Questo piano permetterebbe anche di riconvertire molti vigneti che non sono più redditizi, è possibile?
"È possibile. L'Istituto Rurale di Mendoza ha lavorato sull'unità minima sostenibile di circa 7 ettari. Un produttore che ha una piantagione di ciliegie di 7 ettari può occuparsene da solo e può mantenere la sua famiglia molto bene, e può anche avere la capacità di risparmiare e crescere".

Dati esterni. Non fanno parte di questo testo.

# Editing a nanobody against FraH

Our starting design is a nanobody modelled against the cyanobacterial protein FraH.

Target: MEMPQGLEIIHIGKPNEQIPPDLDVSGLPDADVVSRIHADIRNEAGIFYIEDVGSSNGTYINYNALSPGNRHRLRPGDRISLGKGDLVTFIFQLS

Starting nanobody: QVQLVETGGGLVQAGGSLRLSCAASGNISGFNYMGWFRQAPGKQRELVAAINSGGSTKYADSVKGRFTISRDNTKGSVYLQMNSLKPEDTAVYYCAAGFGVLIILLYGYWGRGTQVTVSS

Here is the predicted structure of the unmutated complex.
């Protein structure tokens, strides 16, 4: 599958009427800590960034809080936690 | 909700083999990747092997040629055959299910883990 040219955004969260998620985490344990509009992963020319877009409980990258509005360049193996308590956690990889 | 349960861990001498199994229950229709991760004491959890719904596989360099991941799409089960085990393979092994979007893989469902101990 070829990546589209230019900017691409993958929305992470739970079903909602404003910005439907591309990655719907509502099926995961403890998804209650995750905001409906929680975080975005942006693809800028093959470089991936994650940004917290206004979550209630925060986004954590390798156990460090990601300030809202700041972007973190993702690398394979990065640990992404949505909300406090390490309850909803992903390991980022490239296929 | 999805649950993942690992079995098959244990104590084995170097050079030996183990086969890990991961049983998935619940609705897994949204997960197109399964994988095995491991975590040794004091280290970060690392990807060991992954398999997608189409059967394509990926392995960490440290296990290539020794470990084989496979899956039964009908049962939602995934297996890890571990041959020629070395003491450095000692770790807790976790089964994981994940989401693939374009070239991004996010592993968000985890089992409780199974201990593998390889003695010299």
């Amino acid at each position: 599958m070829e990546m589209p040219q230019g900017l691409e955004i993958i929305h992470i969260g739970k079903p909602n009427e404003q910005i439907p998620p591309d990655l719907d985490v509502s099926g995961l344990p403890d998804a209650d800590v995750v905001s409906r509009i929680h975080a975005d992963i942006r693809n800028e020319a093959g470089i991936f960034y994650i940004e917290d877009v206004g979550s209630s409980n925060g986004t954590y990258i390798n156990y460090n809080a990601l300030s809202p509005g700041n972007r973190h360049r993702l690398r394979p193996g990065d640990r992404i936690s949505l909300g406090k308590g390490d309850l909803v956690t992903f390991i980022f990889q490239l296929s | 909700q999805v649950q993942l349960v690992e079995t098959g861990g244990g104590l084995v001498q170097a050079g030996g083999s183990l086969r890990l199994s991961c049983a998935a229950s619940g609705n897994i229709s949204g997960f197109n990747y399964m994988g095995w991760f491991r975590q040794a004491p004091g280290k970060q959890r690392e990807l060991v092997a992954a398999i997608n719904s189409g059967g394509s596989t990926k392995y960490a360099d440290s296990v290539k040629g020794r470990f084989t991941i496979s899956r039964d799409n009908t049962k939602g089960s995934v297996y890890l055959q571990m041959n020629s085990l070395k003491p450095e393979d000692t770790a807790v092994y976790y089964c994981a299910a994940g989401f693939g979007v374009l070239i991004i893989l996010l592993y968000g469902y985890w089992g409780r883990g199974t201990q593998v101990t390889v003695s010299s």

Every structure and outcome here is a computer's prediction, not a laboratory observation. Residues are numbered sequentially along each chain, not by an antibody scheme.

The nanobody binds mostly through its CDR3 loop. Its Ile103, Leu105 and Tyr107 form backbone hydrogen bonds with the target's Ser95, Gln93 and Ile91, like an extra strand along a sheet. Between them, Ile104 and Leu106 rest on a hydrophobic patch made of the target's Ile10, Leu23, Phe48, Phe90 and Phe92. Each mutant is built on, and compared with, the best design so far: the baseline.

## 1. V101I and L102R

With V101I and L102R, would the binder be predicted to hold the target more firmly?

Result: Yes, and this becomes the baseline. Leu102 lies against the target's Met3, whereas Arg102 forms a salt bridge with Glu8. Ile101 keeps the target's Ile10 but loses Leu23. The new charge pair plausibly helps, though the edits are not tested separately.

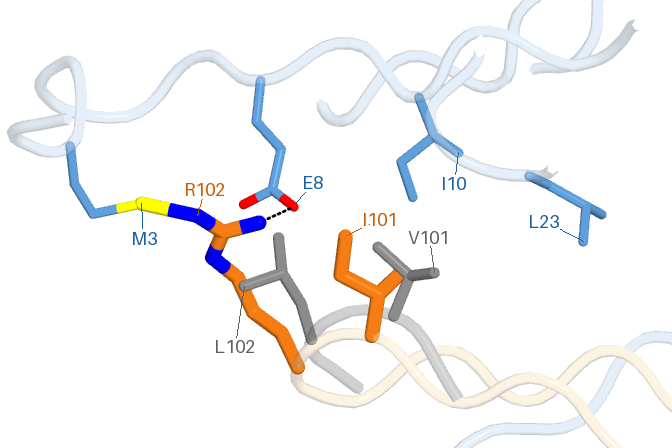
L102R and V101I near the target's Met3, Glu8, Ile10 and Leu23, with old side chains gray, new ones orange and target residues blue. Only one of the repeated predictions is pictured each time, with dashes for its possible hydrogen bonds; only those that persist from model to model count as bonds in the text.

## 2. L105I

"Questo è sorprendente in altri Paesi. Si tratta quindi di una possibilità di riconversione. Stiamo cercando di convincere alcuni produttori di viti, i cui prezzi sono stati molto irregolari negli ultimi tempi, a tornare al vecchio schema di avere almeno 5 ettari di ciliegio per poter sfruttare la vendemmia".
Quale impatto potrebbe avere questa conversione?
"Aumenterebbe notevolmente la superficie coltivata. Mendoza aveva 2.000 ettari di ciliegio, attualmente siamo a 700. Il volume non è diminuito perché si produce con una qualità migliore. L'idea sarebbe quella di recuperare quest'area, di produrre come si produce con la produttività attuale e di cercare nuovi mercati proprio in questa zona privilegiata".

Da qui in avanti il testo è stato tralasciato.